Tough choice, but school won out. Luckily, having a real, live TV star inches away from us in class seemed to wipe the play
out of everyone’s memories. Jeremy Jason Wilder looked just as he did on TV - same blue-black hair and dark eyes, maybe a
little taller, and definitely thinner. I guess the camera really does add ten pounds. At lunchtime I expected a stretch limo
to arrive and whisk him away, but he sat all by himself in the cafeteria, pretending to be a normal kid. No bodyguard. No
bottled water. Not even dark sunglasses.
Pepper was wearing her sunglasses, though, ‘cause she still had raccoon eyes from the rubber-cement incident. She was sitting
with me and the Walrus, one table away from Jeremy. We were all playing it ultracool. But trying to ignore Jeremy was like
trying to ignore a polka-dotted hippopotamus twirling fire batons. Wally decided to use his spoon as a mirror to follow his
every move. Nobody dared cross the line and actually speak to Jeremy, though - that is, until Darlene came clomping in, wearing
high heels and makeup.
“Hi, I’m Darlene,” she said, dropping her tray down on Jeremy’s table. “You’re in my class.”
“Jeremy.”
“I know. I mean, who doesn’t? I mean, it’s nice to meet you.” She was batting her eyelashes so fast you’d think she was trying
to keep her eyeballs from falling out. “Mind if I sit?”

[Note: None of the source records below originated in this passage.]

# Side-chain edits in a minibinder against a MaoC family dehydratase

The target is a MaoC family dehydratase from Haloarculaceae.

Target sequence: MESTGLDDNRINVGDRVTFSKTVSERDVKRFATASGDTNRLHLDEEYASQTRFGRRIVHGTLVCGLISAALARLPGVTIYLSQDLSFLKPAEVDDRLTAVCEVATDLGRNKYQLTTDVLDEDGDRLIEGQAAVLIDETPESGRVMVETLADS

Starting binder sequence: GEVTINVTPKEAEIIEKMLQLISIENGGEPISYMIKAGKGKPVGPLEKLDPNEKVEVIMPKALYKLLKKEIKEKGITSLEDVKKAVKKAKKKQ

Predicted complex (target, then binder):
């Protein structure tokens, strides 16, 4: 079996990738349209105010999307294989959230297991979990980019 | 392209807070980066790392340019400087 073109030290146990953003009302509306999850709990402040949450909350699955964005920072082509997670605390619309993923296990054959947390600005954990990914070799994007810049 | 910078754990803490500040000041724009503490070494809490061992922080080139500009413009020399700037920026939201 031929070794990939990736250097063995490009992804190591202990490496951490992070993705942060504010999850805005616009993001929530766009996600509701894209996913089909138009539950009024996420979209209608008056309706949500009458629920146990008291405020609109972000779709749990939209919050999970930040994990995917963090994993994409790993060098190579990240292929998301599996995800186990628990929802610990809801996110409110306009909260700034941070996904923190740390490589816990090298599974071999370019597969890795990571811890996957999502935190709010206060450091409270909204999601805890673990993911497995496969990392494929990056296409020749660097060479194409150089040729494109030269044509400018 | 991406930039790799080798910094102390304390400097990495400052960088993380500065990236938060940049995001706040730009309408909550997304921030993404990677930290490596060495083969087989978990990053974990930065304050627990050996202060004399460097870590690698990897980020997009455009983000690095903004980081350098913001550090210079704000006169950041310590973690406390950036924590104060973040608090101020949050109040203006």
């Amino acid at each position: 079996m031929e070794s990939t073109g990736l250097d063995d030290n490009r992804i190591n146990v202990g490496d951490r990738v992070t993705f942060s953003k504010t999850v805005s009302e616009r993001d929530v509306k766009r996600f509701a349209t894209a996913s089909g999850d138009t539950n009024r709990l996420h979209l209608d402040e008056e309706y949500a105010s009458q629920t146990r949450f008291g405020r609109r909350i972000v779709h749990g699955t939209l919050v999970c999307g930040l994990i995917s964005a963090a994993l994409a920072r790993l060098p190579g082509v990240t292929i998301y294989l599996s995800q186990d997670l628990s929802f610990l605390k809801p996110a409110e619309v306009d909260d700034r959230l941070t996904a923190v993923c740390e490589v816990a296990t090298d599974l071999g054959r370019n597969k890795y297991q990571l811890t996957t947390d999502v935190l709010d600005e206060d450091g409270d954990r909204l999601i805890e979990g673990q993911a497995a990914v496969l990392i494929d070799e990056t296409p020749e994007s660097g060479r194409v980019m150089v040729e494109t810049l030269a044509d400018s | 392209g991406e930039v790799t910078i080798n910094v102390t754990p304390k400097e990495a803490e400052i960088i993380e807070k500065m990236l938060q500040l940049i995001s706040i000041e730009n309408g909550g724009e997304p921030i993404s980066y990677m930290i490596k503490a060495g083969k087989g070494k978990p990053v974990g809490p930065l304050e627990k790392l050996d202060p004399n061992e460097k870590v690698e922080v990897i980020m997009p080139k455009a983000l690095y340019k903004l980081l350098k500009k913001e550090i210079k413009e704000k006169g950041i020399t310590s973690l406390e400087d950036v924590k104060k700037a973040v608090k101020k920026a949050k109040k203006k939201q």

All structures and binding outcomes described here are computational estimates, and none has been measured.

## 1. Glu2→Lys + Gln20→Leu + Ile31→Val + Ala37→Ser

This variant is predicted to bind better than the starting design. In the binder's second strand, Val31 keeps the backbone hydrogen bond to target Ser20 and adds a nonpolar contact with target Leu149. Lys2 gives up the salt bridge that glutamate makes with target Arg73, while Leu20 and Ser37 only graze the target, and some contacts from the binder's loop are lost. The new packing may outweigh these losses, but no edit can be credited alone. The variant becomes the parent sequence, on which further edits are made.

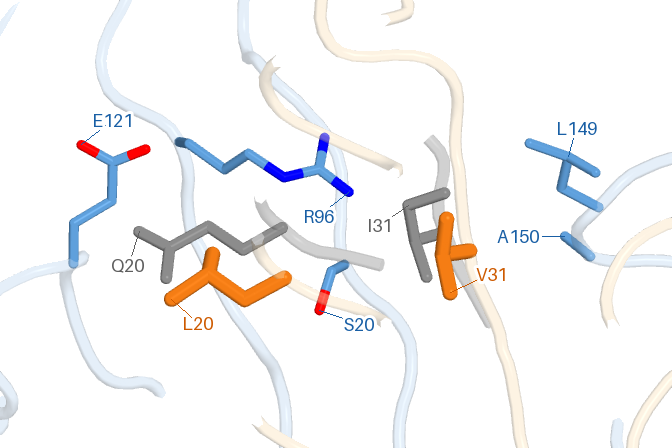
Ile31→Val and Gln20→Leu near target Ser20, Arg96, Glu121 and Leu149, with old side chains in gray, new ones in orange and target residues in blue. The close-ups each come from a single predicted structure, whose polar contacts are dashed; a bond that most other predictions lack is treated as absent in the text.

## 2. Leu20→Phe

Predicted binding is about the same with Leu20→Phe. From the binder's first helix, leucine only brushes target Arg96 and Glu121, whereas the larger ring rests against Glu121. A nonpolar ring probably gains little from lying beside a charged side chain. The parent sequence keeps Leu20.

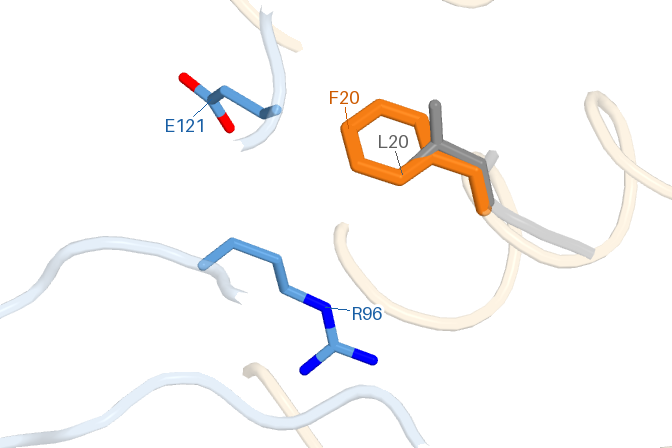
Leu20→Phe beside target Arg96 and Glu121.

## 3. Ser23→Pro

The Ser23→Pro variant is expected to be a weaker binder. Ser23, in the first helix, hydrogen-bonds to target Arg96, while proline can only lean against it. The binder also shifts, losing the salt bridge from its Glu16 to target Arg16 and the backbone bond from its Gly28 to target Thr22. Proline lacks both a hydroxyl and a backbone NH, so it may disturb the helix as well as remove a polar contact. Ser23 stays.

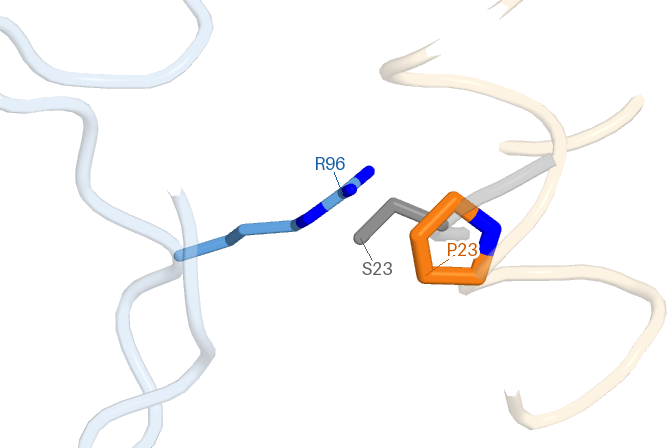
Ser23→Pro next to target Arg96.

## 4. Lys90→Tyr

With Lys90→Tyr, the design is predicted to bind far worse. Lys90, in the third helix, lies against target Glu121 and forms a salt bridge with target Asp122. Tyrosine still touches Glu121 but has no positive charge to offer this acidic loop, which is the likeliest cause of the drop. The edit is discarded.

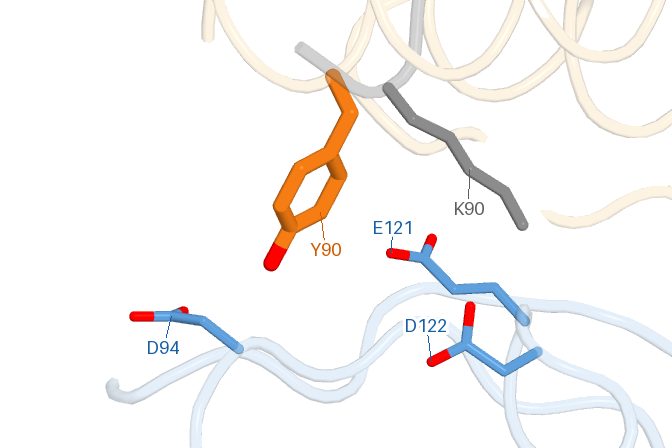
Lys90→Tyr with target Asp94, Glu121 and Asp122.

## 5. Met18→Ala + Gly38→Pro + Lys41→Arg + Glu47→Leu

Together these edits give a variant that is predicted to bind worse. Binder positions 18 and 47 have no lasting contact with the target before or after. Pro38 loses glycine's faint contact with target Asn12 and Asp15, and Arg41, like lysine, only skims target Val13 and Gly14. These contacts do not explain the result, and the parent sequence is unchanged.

Darlene pulled up a chair without waiting for an answer.
“Well, if motormouth could talk to him, we could too,” Wally said. “Come on!”
He and Pepper grabbed their trays, turned their chairs around, and scooted in next to Darlene. I stayed put and pretended
to be absorbed in
New Horizons in Environmental Science, Level D.
But I tuned in to every little sound and move that was happening at the next table.
“Hey, Jeremy!” Wally said.
“Double Take
is my favorite show! Well,
was
my favorite show. I’ve seen every episode at least three times.”
“Introduce yourself, ignoramus,” Darlene said.
“Oh, sorry. Wallace P. Dorkin. This here’s Pepper.”
“Howdy,” she said, peeking over her shades.
“Hi,” Jeremy said.
“You must be, like, a millionaire, right? Do you have your own private jet?” Wally asked, shoveling coleslaw into his mouth.
“Do you get to fly it?”
“You’re not supposed to ask money questions,” Darlene said, punching Wally’s arm. “What’s wrong with you?”
“No planes, no yachts, no race cars - yet,” Jeremy said. “A lot of my money’s tied up in some special account, and I don’t
get to see it until I’m, like, eighteen.”
“Bummer!” Wally said, pounding the table so hard the trays rattled.
A hysterical third-grader wearing nothing but pink ran up
to their table. “Omigod! Do you know who you are?” she gushed. “I love you, Jeremy. No, you don’t understand. I really
looove
you!” She dug a marker out of her pencil case and handed it to him. “Sign my arm, pleeeze? I swear I’ll never wash it off.”